TASK STATEMENT: Nothing but a number is wanted: the count of lines in the records below that include "HdeA".

*** Opening THE RECORDS ***

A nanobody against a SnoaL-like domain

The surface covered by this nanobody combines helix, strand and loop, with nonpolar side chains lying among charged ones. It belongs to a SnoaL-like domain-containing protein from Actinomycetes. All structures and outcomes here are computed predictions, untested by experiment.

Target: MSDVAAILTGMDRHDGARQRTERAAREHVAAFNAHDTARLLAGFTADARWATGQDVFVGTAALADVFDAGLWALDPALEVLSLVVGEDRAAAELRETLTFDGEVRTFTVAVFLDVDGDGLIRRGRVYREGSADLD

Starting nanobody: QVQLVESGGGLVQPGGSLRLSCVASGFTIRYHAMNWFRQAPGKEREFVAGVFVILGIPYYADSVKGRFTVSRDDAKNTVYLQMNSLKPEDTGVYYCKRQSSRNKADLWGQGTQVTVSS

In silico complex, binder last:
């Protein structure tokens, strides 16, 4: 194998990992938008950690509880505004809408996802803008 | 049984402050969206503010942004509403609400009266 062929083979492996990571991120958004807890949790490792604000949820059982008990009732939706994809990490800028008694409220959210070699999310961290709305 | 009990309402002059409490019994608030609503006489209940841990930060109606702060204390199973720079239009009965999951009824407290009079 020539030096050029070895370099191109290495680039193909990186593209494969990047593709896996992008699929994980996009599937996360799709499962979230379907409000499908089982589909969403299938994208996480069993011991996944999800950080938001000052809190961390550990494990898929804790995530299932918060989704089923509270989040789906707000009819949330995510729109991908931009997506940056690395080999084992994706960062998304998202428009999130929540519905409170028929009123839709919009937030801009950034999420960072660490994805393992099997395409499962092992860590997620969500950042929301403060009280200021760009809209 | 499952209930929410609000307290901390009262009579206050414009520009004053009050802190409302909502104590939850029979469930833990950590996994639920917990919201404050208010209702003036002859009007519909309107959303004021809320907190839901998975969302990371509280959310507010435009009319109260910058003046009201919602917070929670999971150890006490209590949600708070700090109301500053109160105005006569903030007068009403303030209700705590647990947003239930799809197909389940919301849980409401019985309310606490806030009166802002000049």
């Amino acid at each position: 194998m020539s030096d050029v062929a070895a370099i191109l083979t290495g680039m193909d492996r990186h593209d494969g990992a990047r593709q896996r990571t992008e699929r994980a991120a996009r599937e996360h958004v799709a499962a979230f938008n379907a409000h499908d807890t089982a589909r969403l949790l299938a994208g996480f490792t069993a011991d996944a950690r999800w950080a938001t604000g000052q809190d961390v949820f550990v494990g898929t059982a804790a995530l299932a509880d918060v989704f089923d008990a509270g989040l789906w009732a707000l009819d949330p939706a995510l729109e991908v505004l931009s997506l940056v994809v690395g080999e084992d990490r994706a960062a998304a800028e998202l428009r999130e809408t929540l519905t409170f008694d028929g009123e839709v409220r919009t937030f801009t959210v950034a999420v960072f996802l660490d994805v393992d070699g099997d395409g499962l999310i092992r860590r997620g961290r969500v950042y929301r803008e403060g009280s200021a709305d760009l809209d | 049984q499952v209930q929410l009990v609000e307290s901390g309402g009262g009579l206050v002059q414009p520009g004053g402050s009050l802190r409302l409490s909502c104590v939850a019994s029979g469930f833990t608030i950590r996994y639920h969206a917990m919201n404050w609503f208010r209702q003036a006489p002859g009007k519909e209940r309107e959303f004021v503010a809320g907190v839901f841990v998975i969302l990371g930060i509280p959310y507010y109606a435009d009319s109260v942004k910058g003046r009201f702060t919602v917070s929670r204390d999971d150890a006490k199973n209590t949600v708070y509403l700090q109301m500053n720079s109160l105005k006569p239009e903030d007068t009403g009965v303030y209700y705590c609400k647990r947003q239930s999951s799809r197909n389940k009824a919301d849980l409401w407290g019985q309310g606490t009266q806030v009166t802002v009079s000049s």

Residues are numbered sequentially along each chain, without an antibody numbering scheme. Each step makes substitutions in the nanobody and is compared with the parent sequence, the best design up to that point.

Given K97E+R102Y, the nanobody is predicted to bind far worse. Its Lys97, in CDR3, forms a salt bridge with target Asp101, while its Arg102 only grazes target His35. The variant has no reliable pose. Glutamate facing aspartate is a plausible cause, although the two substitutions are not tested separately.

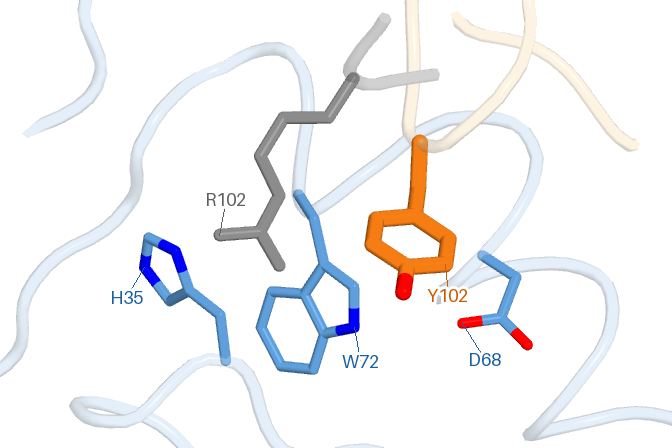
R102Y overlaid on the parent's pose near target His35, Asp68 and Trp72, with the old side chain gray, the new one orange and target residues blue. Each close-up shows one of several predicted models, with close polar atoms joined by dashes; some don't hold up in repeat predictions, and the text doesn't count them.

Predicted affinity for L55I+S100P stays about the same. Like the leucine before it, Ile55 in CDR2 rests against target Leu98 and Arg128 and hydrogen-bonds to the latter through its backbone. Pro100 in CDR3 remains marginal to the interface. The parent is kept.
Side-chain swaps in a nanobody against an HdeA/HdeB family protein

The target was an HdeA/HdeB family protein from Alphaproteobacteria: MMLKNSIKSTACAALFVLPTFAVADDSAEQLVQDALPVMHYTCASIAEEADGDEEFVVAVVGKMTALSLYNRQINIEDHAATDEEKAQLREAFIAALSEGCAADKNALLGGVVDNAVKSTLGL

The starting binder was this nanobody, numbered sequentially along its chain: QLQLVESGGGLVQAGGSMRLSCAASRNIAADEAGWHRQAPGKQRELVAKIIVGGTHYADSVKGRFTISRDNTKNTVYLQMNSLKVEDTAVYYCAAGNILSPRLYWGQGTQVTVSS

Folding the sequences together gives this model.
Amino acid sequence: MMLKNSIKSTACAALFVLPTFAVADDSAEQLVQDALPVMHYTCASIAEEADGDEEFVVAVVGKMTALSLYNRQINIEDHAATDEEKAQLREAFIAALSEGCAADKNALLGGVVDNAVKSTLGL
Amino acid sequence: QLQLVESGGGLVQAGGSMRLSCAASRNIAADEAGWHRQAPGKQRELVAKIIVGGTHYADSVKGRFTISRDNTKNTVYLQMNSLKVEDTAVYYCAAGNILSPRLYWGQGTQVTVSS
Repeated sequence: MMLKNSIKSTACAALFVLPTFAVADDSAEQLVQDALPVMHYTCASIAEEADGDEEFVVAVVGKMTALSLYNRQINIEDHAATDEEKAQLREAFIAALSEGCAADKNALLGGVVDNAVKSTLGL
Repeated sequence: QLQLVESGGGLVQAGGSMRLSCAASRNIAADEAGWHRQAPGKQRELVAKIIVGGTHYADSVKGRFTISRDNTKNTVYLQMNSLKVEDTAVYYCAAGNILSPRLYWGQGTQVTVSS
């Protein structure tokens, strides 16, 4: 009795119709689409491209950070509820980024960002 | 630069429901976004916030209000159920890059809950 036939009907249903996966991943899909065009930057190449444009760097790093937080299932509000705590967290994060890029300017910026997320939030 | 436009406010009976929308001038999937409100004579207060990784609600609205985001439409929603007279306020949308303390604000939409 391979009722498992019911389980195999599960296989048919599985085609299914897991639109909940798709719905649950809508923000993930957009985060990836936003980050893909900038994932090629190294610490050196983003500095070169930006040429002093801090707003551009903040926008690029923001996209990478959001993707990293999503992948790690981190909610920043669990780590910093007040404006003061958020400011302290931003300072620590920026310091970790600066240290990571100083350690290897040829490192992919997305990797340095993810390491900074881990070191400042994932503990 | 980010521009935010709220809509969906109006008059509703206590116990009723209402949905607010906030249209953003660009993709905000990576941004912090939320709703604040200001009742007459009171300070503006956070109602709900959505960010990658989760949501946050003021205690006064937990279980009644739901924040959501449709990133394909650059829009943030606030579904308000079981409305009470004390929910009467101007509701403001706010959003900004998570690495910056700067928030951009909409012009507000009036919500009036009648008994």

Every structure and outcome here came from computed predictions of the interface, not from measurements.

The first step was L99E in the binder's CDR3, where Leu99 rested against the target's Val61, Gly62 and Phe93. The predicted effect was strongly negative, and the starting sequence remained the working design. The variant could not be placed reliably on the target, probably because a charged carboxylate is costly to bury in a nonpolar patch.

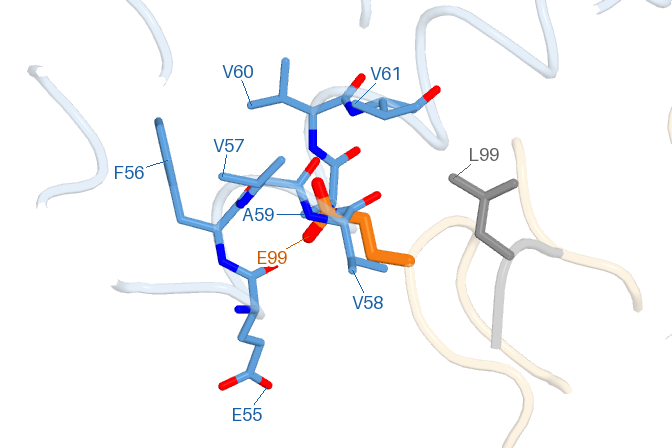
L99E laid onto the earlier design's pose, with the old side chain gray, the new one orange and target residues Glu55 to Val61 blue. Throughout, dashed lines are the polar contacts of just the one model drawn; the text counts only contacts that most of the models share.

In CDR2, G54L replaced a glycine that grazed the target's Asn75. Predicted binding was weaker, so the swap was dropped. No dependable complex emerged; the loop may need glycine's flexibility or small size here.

*** Closing THE RECORDS ***

ANSWER SECTION: 2